### WORK TO BE COMPLETED
For this task, output every entry below exactly and omit the pictures.

### DATASET CONTENT
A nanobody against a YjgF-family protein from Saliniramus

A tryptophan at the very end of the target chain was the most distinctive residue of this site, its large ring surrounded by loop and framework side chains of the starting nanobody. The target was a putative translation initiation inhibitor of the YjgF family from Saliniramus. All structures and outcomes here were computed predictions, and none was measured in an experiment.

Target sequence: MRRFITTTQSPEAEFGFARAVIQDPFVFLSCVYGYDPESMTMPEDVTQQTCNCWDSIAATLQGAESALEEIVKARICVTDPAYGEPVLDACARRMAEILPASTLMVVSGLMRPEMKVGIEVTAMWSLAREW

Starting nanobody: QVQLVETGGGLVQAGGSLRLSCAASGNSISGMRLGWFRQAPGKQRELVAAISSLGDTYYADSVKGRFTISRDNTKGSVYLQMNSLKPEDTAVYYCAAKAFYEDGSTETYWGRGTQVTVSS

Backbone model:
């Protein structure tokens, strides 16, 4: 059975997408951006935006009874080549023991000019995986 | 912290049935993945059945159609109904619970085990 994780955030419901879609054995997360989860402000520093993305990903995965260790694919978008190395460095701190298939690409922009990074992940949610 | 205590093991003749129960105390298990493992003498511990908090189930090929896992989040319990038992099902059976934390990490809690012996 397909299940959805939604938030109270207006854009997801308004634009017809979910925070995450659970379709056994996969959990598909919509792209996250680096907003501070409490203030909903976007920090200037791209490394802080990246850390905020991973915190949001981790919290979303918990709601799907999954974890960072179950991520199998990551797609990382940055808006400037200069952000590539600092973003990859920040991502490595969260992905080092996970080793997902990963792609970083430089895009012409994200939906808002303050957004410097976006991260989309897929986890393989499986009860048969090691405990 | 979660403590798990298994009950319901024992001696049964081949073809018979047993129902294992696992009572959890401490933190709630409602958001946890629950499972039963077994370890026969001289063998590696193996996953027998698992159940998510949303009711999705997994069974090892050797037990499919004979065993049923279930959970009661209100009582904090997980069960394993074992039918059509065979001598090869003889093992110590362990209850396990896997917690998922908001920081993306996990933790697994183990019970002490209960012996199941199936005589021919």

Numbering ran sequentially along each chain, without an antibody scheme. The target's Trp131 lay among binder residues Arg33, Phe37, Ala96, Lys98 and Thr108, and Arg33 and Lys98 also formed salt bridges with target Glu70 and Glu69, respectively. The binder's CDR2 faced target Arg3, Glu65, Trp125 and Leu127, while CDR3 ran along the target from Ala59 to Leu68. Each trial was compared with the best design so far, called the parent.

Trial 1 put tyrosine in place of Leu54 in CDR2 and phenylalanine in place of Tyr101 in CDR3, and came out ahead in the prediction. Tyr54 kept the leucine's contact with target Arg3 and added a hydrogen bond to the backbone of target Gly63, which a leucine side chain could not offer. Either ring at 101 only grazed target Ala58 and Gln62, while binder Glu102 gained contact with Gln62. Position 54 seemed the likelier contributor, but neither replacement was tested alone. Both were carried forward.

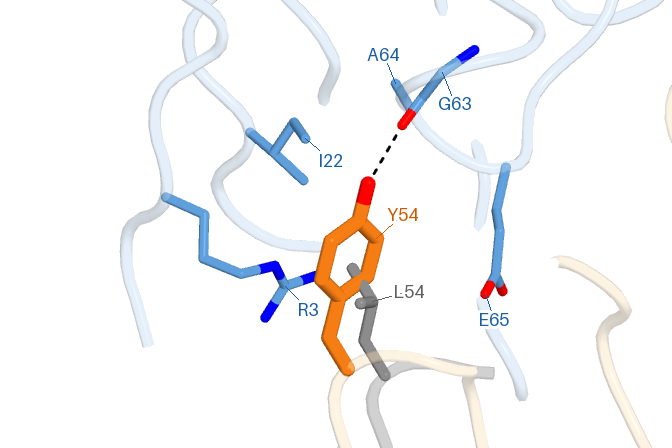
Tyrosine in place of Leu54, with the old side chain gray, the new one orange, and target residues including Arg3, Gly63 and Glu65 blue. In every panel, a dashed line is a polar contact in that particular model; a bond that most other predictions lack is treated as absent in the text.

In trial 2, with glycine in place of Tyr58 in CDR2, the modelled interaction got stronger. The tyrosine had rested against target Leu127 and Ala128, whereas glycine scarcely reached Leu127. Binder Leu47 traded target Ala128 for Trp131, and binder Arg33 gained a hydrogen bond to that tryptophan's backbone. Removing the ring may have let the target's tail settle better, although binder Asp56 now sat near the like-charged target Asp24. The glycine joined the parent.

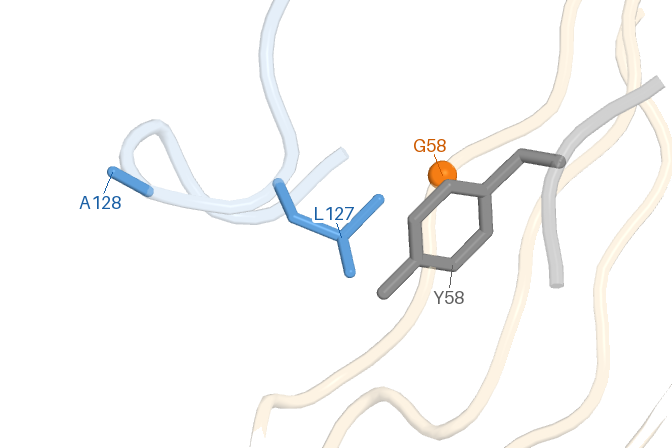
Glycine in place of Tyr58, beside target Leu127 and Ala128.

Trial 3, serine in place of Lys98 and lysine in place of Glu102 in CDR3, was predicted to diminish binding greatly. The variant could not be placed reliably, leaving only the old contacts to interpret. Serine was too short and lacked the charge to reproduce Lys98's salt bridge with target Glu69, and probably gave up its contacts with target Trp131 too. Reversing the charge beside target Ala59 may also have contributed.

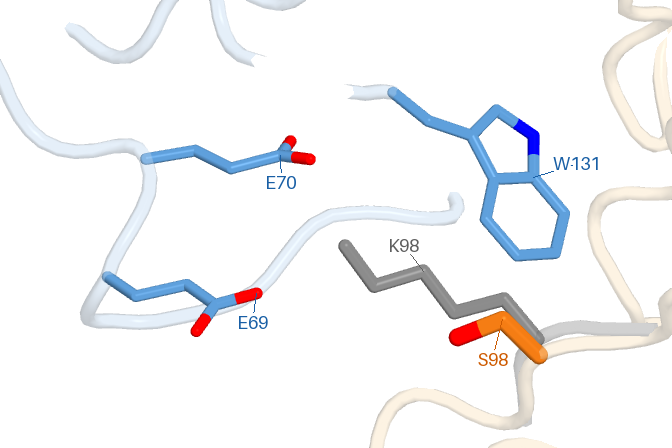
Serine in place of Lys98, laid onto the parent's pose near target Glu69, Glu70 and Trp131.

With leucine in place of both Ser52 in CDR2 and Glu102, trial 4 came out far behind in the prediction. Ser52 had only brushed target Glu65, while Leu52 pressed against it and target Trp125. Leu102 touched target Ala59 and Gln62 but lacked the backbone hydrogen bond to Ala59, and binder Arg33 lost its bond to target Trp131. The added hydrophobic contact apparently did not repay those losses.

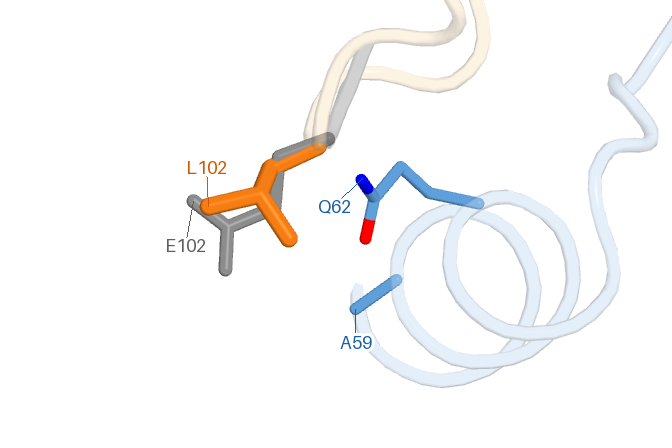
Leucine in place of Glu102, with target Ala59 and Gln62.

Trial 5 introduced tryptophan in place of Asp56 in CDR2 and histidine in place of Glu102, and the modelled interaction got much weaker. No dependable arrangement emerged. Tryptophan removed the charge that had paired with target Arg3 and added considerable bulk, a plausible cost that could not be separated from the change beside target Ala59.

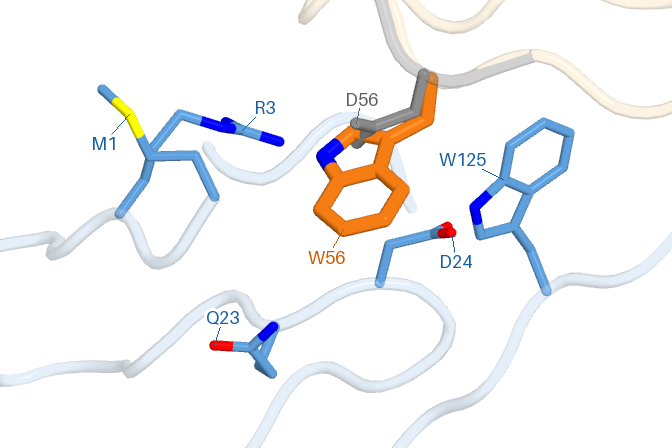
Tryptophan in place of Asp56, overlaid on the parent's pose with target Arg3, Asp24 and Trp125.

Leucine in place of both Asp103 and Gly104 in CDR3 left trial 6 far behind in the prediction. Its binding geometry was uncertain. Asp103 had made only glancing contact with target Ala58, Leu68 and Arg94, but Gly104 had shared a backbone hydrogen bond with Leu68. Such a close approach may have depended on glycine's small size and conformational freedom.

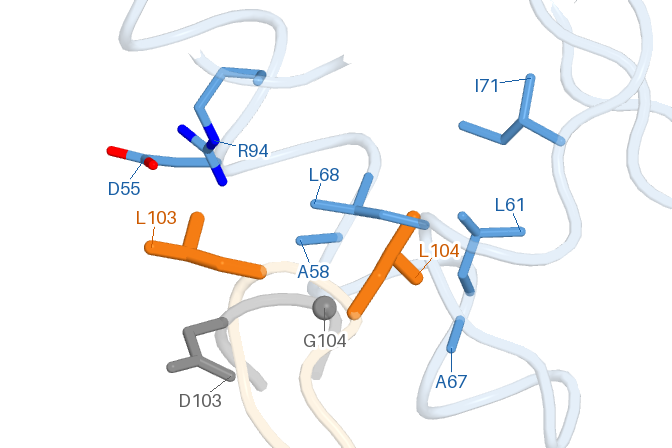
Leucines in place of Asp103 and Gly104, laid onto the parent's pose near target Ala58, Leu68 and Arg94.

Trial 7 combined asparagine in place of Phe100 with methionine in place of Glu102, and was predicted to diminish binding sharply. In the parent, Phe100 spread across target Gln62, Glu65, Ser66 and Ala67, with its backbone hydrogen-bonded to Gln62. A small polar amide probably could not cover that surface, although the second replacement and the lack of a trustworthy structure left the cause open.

### COMPLETED TASK
A nanobody against a YjgF-family protein from Saliniramus

A tryptophan at the very end of the target chain was the most distinctive residue of this site, its large ring surrounded by loop and framework side chains of the starting nanobody. The target was a putative translation initiation inhibitor of the YjgF family from Saliniramus. All structures and outcomes here were computed predictions, and none was measured in an experiment.

Target sequence: MRRFITTTQSPEAEFGFARAVIQDPFVFLSCVYGYDPESMTMPEDVTQQTCNCWDSIAATLQGAESALEEIVKARICVTDPAYGEPVLDACARRMAEILPASTLMVVSGLMRPEMKVGIEVTAMWSLAREW

Starting nanobody: QVQLVETGGGLVQAGGSLRLSCAASGNSISGMRLGWFRQAPGKQRELVAAISSLGDTYYADSVKGRFTISRDNTKGSVYLQMNSLKPEDTAVYYCAAKAFYEDGSTETYWGRGTQVTVSS

Backbone model:
């Protein structure tokens, strides 16, 4: 059975997408951006935006009874080549023991000019995986 | 912290049935993945059945159609109904619970085990 994780955030419901879609054995997360989860402000520093993305990903995965260790694919978008190395460095701190298939690409922009990074992940949610 | 205590093991003749129960105390298990493992003498511990908090189930090929896992989040319990038992099902059976934390990490809690012996 397909299940959805939604938030109270207006854009997801308004634009017809979910925070995450659970379709056994996969959990598909919509792209996250680096907003501070409490203030909903976007920090200037791209490394802080990246850390905020991973915190949001981790919290979303918990709601799907999954974890960072179950991520199998990551797609990382940055808006400037200069952000590539600092973003990859920040991502490595969260992905080092996970080793997902990963792609970083430089895009012409994200939906808002303050957004410097976006991260989309897929986890393989499986009860048969090691405990 | 979660403590798990298994009950319901024992001696049964081949073809018979047993129902294992696992009572959890401490933190709630409602958001946890629950499972039963077994370890026969001289063998590696193996996953027998698992159940998510949303009711999705997994069974090892050797037990499919004979065993049923279930959970009661209100009582904090997980069960394993074992039918059509065979001598090869003889093992110590362990209850396990896997917690998922908001920081993306996990933790697994183990019970002490209960012996199941199936005589021919």

Numbering ran sequentially along each chain, without an antibody scheme. The target's Trp131 lay among binder residues Arg33, Phe37, Ala96, Lys98 and Thr108, and Arg33 and Lys98 also formed salt bridges with target Glu70 and Glu69, respectively. The binder's CDR2 faced target Arg3, Glu65, Trp125 and Leu127, while CDR3 ran along the target from Ala59 to Leu68. Each trial was compared with the best design so far, called the parent.

Trial 1 put tyrosine in place of Leu54 in CDR2 and phenylalanine in place of Tyr101 in CDR3, and came out ahead in the prediction. Tyr54 kept the leucine's contact with target Arg3 and added a hydrogen bond to the backbone of target Gly63, which a leucine side chain could not offer. Either ring at 101 only grazed target Ala58 and Gln62, while binder Glu102 gained contact with Gln62. Position 54 seemed the likelier contributor, but neither replacement was tested alone. Both were carried forward.

Tyrosine in place of Leu54, with the old side chain gray, the new one orange, and target residues including Arg3, Gly63 and Glu65 blue. In every panel, a dashed line is a polar contact in that particular model; a bond that most other predictions lack is treated as absent in the text.

In trial 2, with glycine in place of Tyr58 in CDR2, the modelled interaction got stronger. The tyrosine had rested against target Leu127 and Ala128, whereas glycine scarcely reached Leu127. Binder Leu47 traded target Ala128 for Trp131, and binder Arg33 gained a hydrogen bond to that tryptophan's backbone. Removing the ring may have let the target's tail settle better, although binder Asp56 now sat near the like-charged target Asp24. The glycine joined the parent.

Glycine in place of Tyr58, beside target Leu127 and Ala128.

Trial 3, serine in place of Lys98 and lysine in place of Glu102 in CDR3, was predicted to diminish binding greatly. The variant could not be placed reliably, leaving only the old contacts to interpret. Serine was too short and lacked the charge to reproduce Lys98's salt bridge with target Glu69, and probably gave up its contacts with target Trp131 too. Reversing the charge beside target Ala59 may also have contributed.

Serine in place of Lys98, laid onto the parent's pose near target Glu69, Glu70 and Trp131.

With leucine in place of both Ser52 in CDR2 and Glu102, trial 4 came out far behind in the prediction. Ser52 had only brushed target Glu65, while Leu52 pressed against it and target Trp125. Leu102 touched target Ala59 and Gln62 but lacked the backbone hydrogen bond to Ala59, and binder Arg33 lost its bond to target Trp131. The added hydrophobic contact apparently did not repay those losses.

Leucine in place of Glu102, with target Ala59 and Gln62.

Trial 5 introduced tryptophan in place of Asp56 in CDR2 and histidine in place of Glu102, and the modelled interaction got much weaker. No dependable arrangement emerged. Tryptophan removed the charge that had paired with target Arg3 and added considerable bulk, a plausible cost that could not be separated from the change beside target Ala59.

Tryptophan in place of Asp56, overlaid on the parent's pose with target Arg3, Asp24 and Trp125.

Leucine in place of both Asp103 and Gly104 in CDR3 left trial 6 far behind in the prediction. Its binding geometry was uncertain. Asp103 had made only glancing contact with target Ala58, Leu68 and Arg94, but Gly104 had shared a backbone hydrogen bond with Leu68. Such a close approach may have depended on glycine's small size and conformational freedom.

Leucines in place of Asp103 and Gly104, laid onto the parent's pose near target Ala58, Leu68 and Arg94.

Trial 7 combined asparagine in place of Phe100 with methionine in place of Glu102, and was predicted to diminish binding sharply. In the parent, Phe100 spread across target Gln62, Glu65, Ser66 and Ala67, with its backbone hydrogen-bonded to Gln62. A small polar amide probably could not cover that surface, although the second replacement and the lack of a trustworthy structure left the cause open.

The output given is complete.